Okay, Titus it is, once again. Comedy of Errors for me, and this is a great chart! Apr 24, AM. Wow, Good job!!! Davies new. Any chance you might market this? I'd love to have it as a poster in my classroom. I want a copy too. Apr 24, PM. Working on my 2nd Hamlet now. When you have actors that can speak it like they're thinking it, and tragedians who don't mind also playing the foolish knave and don't 'saw the air too much like thus' it's a wonderful experience.
Also have done the ballet of Midsummer and did the play in college. My scenic design choice was a la Salvadore Dali. There are excellent books, movies, podcasts and articles on all of these themes, and exploration of them need not be at all dry like a badly-taught history lesson! Search, discover and enjoy. Consequently it does not have the set rhythmic structure of verse. The terms poetry and verse often make us think of something that rhymes, but it does not need to at all.

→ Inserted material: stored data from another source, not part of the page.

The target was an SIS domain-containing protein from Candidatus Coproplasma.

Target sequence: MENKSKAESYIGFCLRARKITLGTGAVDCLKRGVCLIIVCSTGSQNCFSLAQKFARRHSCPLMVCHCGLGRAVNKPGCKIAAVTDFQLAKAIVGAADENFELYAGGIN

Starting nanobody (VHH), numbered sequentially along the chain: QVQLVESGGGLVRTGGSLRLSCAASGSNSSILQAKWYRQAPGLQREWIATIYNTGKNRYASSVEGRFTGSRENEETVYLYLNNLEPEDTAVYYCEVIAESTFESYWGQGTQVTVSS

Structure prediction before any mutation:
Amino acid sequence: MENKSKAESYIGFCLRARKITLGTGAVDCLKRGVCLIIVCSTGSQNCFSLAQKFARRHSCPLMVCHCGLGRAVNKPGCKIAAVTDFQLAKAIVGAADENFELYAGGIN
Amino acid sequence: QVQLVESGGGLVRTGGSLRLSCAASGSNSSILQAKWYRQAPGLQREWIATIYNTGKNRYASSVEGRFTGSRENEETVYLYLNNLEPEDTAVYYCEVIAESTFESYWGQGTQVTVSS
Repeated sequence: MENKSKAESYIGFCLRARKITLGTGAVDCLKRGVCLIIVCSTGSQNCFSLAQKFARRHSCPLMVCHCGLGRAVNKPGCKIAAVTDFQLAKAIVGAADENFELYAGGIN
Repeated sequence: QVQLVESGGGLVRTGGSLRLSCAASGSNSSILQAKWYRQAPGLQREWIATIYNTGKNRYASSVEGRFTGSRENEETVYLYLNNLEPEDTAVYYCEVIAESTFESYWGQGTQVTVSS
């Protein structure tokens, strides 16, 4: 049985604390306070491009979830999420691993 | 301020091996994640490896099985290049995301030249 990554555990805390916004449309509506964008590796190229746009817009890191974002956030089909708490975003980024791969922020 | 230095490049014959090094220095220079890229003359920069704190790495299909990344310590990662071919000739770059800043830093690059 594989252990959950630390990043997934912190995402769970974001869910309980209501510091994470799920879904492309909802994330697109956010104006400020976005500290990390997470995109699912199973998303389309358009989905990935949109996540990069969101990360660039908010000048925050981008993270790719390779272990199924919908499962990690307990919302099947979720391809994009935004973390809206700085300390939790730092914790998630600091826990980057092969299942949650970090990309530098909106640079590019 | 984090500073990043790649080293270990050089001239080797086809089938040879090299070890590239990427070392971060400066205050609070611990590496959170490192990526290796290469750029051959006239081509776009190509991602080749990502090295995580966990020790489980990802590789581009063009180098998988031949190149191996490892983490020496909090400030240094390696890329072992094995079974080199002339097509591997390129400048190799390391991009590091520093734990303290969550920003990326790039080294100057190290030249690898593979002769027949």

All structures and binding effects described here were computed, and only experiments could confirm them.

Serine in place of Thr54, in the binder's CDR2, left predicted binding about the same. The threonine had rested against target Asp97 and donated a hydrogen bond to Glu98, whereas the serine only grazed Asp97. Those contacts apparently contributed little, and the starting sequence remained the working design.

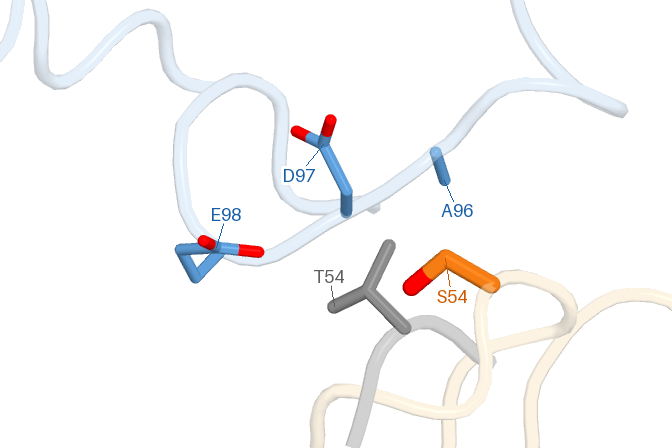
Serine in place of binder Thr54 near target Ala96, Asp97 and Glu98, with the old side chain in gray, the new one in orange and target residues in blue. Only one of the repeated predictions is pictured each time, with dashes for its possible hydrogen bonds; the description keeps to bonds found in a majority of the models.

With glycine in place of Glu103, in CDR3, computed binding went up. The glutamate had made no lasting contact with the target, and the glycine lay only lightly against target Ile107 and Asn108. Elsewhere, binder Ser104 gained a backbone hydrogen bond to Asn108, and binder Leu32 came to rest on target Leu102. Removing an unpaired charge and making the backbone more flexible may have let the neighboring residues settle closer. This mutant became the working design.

Blank verse is a term used specially to describe verse where there is no rhyming structure. Blank verse is what you will encounter most when reading Shakespeare. So what makes it blank verse as opposed to prose? Again so:. Getting creative as a response to your reading helps you feel more involved, and so keeps you keen on continuing.
Maybe you paint? Try making a painting inspired by the play. Love cooking? Try inventing a meal that celebrates the scene you have just read. You get the idea! We feel so strongly that creative activity can increase your enjoyment of reading Shakespeare, that we are working on a series of interactive books that encourage just that. Subscribe if you would like to hear from us as new titles are published.
You can find more details of the Arkangel Shakespeare audiobook series on amazon. Available at Amazon, or from all good bookshops worldwide. Please leave this field empty Get fun doodle tips, offers, and news of what's up at Doodle Reads HQ in our occasional newsletter. Unsubscribe easily at any time. See our Privacy page for more. Check your inbox or spam folder to confirm your subscription. Thanks for taking the time to send your feedback. It means a lot, and I really appreciate it.
Table of Contents. Watching a movie adaptation of Shakespeare can be a great way in. Have fun reading Shakespeare out loud.